所有的骑士们都默默无言地看着赤裸上身的弗栗多被抽得遍体鳞伤,洁白强健的背部肌肤上留下一道道被火灼伤过的痕迹。
“太残忍了,这对弗栗多不公平!”他的一位同伴禁皱眉头,终于按耐不住,想开口向大团长求情。
但他被朋友们立即拉住。
“我们都知道大团长的性情严厉,弗栗多性格过于耿直了,刚才我们都听到他这样骂大团长,‘你不是军人而更像屠夫’,这样才被惩戒的。”
“是啊,我们都知道对大团长出言不逊的后果。”另一位年轻人也说道,“贸然求情,不止会搭上自己,很可能会适得其反。”
就这样,没有人敢于为他仗义执言。
被用隐型磁力场固定成站立姿势的弗栗多一声不吭,他紧咬的嘴角淌下了献血,仇恨的火焰闪耀在他野兽一样的浅色眼眸中,永久地改变了他的灵魂。
当众遭受鞭刑的耻辱,促使弗栗多在战斗中全力以赴,以洗刷这段不堪回首的记忆。
日后,弗栗多成为残酷程度仅次于阿施拉的大团长,和阿施拉干脆利落的处决不一样,他甚至喜欢虐杀战俘。
在攻占一个盖亚小型能源基地后,骑士们按例去聚餐了,流着血,呻吟着的盖亚战俘则在黑暗中躺着散落一地,他们被绑着,割断了静脉,慢慢地让他们流血而死。

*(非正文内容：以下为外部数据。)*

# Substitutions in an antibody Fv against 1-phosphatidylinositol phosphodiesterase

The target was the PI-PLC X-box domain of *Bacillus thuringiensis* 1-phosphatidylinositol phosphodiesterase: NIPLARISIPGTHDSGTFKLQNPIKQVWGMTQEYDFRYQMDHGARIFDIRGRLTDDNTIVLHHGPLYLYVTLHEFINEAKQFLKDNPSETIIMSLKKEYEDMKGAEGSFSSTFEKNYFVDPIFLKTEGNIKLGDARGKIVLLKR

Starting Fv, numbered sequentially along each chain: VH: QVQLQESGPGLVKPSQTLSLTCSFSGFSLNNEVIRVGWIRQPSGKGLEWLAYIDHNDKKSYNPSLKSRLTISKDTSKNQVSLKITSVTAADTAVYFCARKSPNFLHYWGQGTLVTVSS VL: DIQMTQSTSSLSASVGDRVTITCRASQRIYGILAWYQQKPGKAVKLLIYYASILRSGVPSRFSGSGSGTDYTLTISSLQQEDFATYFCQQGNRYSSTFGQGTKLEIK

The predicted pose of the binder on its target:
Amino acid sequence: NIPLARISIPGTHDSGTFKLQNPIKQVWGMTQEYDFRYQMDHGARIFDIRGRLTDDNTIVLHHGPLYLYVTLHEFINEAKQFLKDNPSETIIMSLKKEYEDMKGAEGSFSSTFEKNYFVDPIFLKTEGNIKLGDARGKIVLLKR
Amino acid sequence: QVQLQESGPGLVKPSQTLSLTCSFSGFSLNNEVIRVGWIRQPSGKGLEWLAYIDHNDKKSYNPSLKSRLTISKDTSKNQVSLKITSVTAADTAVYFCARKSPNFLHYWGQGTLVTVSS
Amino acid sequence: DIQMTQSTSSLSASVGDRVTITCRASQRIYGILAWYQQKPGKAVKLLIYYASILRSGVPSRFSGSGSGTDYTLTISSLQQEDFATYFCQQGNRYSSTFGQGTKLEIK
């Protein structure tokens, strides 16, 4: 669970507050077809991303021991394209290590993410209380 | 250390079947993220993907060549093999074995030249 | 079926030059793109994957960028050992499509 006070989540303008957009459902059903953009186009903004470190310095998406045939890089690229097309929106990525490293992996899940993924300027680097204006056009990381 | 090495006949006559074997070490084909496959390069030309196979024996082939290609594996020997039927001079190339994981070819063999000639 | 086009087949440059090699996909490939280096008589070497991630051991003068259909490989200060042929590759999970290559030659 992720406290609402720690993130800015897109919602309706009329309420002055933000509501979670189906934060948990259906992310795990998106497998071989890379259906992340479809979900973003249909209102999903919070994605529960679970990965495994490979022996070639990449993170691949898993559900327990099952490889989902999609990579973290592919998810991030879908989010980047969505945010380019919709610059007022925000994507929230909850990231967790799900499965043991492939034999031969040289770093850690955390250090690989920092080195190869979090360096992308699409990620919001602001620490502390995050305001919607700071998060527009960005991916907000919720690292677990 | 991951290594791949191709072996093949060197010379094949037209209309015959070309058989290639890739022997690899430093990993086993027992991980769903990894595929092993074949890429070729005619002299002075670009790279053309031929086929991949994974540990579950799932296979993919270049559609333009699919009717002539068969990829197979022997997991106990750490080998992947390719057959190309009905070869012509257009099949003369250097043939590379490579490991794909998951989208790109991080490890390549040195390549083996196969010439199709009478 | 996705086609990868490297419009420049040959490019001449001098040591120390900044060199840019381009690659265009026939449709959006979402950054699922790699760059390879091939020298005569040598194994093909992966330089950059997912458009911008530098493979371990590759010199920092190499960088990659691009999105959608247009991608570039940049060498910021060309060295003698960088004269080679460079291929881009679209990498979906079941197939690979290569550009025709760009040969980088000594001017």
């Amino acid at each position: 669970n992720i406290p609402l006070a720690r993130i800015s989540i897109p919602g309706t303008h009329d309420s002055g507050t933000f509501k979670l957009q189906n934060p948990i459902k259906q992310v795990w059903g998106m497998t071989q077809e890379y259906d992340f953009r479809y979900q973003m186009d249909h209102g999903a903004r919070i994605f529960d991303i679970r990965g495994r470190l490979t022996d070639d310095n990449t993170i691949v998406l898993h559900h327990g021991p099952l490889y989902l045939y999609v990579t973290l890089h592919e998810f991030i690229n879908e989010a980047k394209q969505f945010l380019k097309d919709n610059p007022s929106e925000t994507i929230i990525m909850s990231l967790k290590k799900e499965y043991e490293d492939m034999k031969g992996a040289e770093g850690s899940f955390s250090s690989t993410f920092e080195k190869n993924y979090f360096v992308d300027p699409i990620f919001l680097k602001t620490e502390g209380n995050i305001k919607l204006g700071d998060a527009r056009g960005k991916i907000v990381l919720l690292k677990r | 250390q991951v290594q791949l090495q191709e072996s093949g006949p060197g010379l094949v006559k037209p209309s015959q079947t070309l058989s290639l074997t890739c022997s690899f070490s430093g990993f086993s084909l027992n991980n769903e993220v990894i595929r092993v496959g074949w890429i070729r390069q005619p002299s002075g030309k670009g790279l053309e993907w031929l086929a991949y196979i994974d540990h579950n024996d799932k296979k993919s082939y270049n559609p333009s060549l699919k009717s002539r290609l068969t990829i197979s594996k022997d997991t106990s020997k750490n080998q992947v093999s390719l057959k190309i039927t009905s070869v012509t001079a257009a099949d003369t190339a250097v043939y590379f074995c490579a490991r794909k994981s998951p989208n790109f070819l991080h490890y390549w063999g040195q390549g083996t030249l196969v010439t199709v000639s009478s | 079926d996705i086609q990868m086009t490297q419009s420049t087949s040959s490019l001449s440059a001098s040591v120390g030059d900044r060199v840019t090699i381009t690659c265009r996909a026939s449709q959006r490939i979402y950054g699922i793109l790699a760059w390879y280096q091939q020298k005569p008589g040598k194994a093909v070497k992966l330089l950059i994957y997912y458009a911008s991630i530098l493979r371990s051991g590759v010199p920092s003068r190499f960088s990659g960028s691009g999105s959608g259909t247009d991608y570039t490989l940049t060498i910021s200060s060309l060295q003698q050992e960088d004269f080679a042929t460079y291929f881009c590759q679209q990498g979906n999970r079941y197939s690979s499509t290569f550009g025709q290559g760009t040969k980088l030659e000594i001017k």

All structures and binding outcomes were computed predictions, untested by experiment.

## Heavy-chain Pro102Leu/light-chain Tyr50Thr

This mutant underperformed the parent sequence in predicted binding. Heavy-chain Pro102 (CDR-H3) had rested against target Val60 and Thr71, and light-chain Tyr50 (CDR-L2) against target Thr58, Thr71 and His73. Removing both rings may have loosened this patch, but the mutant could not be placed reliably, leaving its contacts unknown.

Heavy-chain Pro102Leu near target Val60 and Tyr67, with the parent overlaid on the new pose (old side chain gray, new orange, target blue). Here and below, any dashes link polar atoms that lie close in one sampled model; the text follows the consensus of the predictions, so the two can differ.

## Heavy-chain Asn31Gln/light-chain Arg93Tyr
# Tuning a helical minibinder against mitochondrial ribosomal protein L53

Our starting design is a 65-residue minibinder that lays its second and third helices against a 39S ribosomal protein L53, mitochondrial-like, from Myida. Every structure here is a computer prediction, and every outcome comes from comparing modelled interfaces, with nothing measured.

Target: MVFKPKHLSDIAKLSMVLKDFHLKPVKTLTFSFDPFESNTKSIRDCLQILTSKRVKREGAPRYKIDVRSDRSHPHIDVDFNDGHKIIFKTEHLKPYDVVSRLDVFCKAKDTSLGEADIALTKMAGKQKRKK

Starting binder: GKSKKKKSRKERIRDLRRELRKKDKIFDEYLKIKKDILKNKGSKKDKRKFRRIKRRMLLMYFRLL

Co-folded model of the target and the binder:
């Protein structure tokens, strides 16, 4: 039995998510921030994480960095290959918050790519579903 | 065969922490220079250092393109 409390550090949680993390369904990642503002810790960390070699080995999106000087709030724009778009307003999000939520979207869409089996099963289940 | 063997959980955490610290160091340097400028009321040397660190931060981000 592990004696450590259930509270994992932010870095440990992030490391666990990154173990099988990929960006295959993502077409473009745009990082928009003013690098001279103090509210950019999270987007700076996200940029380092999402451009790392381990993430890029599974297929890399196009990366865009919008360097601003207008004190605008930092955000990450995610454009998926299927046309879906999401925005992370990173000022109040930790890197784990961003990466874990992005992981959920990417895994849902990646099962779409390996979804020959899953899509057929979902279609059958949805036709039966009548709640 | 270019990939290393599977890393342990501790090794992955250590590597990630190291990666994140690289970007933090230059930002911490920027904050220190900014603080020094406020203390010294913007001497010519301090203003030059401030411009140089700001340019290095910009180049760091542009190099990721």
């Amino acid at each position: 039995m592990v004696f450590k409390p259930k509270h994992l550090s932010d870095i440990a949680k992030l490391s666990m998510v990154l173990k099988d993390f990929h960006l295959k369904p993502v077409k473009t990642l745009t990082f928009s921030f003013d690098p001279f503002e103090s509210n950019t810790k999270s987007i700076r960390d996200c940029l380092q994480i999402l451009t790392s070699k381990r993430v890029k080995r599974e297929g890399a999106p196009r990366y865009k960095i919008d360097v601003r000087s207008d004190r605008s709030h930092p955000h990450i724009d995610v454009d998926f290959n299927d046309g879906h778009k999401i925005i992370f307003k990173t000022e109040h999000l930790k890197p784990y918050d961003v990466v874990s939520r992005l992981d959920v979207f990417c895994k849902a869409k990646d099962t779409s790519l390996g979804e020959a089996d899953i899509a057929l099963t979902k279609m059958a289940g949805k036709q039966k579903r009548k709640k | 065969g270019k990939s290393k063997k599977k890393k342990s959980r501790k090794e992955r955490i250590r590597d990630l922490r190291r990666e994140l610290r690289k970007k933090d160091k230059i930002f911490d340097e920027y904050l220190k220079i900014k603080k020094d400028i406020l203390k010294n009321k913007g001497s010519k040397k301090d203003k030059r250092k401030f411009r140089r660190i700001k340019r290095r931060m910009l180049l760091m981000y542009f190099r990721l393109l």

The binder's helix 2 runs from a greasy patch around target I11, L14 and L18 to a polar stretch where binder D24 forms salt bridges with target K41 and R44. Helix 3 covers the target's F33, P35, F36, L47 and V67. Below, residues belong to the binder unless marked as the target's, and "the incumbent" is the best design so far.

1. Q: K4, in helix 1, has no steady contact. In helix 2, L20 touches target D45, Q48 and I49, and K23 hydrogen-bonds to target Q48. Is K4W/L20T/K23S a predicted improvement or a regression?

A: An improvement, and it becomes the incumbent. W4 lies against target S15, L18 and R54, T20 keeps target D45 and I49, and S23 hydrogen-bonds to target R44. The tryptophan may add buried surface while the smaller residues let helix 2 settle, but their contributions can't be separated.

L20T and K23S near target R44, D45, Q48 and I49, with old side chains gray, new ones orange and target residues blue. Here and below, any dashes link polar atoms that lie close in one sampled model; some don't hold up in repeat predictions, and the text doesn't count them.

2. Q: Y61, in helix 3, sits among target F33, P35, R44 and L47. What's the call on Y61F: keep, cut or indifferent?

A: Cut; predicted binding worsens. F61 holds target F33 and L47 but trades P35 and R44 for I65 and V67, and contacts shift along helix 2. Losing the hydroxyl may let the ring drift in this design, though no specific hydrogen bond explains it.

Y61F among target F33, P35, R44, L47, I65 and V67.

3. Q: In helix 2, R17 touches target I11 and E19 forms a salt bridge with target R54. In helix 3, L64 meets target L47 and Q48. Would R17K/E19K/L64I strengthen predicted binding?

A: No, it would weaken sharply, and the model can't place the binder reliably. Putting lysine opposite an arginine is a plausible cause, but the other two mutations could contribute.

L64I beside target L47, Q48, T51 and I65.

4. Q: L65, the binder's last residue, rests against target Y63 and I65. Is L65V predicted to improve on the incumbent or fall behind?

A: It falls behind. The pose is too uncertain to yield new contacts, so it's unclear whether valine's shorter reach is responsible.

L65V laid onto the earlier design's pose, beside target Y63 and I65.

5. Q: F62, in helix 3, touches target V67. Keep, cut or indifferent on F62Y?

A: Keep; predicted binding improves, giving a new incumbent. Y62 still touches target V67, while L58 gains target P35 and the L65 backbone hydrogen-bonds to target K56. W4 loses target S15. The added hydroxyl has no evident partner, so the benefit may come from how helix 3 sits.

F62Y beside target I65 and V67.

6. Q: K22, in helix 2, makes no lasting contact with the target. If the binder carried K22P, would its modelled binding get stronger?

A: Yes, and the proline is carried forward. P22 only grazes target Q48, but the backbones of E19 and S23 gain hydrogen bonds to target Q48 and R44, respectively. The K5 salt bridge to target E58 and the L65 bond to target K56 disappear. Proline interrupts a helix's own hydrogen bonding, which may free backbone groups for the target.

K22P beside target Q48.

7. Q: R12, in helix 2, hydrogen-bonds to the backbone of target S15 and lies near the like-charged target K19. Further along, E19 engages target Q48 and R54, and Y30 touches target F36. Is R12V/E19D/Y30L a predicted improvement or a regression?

一位披散着闪亮金发的十岁少年偷偷地跑了过来,这就是弗栗多大团长侍童卡尔基。
这位面容异常秀美的少年看到那些被虐得奄奄一息的战俘,心生怜悯。他作为大团长的侍童没有任何战斗任务,更像一种古老生活方式的遗存,被带到了残酷的战场上。
于是,他趁机跑了出来,还偷拿着一个可以快速止血的便携式医疗器。
他在浓重的血腥味中翻找幸存者,大多数人都已经紧闭双目,毫无气息,显然已经毙命了。
“你不要怕,我是来救治你的。”他用少年的嗓音轻轻对一个尚存一息的战俘宽慰地说道,用最快的速度把治疗仪器固定在他腕部的伤口上,启动后,一股荧光在黑暗中发散开。
随后,卡尔基迅速继续翻找幸存者,治疗失血必须争分夺秒,他知道可能并不能改变他们的命运,但是他无法眼睁睁地看着他们痛苦地死去。
这位面如死灰的盖亚亚裔士兵,从喉咙里发出干涩的声响,显然他已经快死了,在他模糊不清的眼前是一个柏拉图军事贵族的白人少年的身影。
“谢谢……”这位垂死的士兵很轻地用盖亚语说了一句话,就头朝一边垂落,咽气了。
这是他第一次听到这种古怪的语言,他的心颤动了。
后来他一直在菲的图书馆里学习这种古老的语言,只是因为一句话。
谢谢。
他来得太晚,自然一个人也没能救活。
“卡尔基!你在干什么?!”
大团长威严的声音在他背后响起,少年停顿了一下。
金发少年转过身,身上侍童制服上都是血迹,手里拿着止血仪器,上面也沾满了血迹,不用再说什么,一切都清楚。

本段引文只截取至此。